孟嫣听他调笑,白了他一眼,“皇上倒也试试,这连着数月水米不打牙是个什么滋味。臣妾倒想瞧瞧,皇上的吃相是不是比臣妾要好看些?”
陆昊之笑了几声,又道,“嫣儿,你一连睡过去三个月……若非夏侯宇说你身子其实正在康复,朕当真以为……可是说来也奇,你一睡不醒,水米不沾,如今却又突然醒转过来,仿佛无事一般……这到底是怎么回事呢?”
孟嫣抿着筷子,好半晌才淡淡说道,“皇上,臣妾见着王家姐姐了。”
“先皇后?”
孟嫣颔首,“是姐姐送臣妾回来的,姐姐要臣妾好生辅佐襄助皇上……姐姐还说……”
王氏说的余下那些什么他二人两情相悦、心有灵犀的话,对着陆昊之她可不好意思直言讲出。
陆昊之听着,静默不语,半晌颔首叹息,“先皇后之贤德,朕一向铭记于心。待回宫之后,朕必定为她亲自上香祭拜。”
孟嫣瞧着他,忽存了几分逗弄的心思,歪头笑道,“是啊,幸而遇上了王家姐姐,姐姐又好一番劝说,臣妾这才回来……若不然呀,臣妾可就一路走下去了。这会子,皇上多半已在为臣妾筹办后事了。”
这话虽是玩笑之语,却倒也是实情。
“没轻没重!”
陆昊之瞪了她一眼,片刻忽笑道,“那这一后宫的嫔妃,都还要多多拜谢先皇后的恩义了。

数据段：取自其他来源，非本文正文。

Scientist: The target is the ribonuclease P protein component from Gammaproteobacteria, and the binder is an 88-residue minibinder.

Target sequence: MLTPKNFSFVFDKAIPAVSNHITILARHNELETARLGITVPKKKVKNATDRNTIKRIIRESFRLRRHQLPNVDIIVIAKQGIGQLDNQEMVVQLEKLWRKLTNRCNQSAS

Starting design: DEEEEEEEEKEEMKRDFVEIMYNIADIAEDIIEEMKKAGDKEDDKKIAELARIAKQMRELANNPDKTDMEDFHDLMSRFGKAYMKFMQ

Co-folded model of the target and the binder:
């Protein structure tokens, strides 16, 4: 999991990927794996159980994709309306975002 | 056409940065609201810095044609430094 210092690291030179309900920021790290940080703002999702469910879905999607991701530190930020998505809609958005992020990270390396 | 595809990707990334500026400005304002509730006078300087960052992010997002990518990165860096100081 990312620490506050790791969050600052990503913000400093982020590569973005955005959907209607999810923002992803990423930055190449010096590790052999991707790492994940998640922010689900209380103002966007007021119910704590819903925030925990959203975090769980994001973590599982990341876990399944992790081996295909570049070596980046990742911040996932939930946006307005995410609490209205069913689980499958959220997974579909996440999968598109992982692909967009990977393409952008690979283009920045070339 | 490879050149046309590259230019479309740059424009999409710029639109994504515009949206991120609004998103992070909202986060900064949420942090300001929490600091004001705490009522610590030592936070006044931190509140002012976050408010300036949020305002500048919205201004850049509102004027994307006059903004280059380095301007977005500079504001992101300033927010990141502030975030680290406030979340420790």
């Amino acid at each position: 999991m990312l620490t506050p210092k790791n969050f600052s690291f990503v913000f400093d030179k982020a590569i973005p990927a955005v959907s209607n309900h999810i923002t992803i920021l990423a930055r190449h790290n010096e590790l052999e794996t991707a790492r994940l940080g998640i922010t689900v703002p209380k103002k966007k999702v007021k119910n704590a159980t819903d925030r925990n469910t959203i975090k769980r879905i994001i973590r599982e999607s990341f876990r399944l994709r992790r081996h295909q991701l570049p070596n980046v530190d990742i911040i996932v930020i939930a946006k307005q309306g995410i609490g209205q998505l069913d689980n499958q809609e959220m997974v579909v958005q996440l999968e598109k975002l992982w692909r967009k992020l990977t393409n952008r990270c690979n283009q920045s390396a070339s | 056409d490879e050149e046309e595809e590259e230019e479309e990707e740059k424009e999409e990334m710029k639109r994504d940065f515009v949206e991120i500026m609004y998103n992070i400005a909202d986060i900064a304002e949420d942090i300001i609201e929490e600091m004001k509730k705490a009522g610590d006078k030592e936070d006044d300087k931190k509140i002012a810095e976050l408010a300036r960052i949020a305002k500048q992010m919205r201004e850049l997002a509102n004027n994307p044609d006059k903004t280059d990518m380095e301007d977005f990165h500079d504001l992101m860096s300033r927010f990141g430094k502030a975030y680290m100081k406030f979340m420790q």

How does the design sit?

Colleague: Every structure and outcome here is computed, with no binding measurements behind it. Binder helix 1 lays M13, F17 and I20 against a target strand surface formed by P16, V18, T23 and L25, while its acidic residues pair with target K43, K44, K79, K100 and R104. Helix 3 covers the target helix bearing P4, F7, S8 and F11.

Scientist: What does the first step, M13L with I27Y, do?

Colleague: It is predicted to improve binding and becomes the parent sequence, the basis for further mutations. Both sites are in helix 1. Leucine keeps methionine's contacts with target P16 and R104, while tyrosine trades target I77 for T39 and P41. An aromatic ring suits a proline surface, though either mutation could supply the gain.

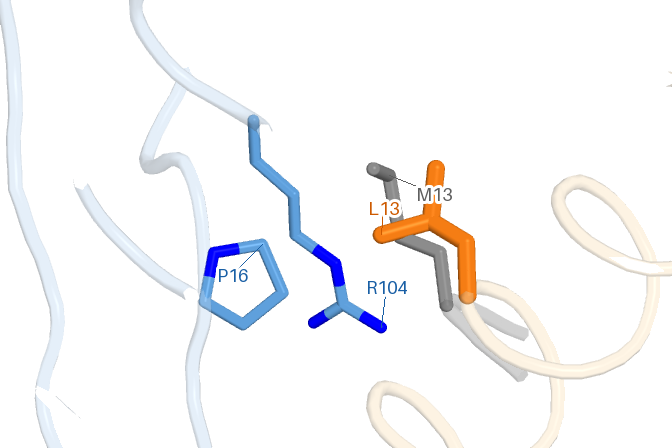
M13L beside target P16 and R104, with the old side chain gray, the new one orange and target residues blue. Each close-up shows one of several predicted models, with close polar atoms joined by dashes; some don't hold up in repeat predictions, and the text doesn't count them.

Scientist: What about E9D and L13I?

”
这话说的有些没头没尾,孟嫣一时没听明白。
陆昊之并未再提,只吩咐宫女为她添粥,自己在旁不住的嘘寒问暖。
孟嫣连吃了两碗小米粥,还觉不足。
陆昊之却记着夏侯宇的交代,嫣儿初醒,肠胃必定十分虚弱,不宜过量进食,不准她再多吃,吩咐宫女将碗盘都收拾了,任凭孟嫣在旁如何央求,一概不听。
孟嫣一时也赌起气来,背过身子,不去理他。
夏侯宇进得屋内之时,所见便是这么一副温馨却又有几分怪异的场景。
见到床上坐起的纤细背影时,他竟有几分恍惚。
足足三个月,他已然不抱什么希望了。
孟嫣的症状太过离奇,古往今来、中原异域,但凡他能寻到的医书之中,都未有记载,而他年纪尚轻,所见有限,更是无从着手。
他唯一能做的,便是护着孟嫣的心脉,为她养血固元。
孟嫣的身子,也并未再虚弱下去,倒是一日比一日的好转,但她的意识却如陷入了无底深渊,毫无苏醒迹象。
每每皇帝问起,他便总说些宽慰人心之语,但孟嫣究竟何时能醒,又或者她是否还能醒来,他其实并不知晓。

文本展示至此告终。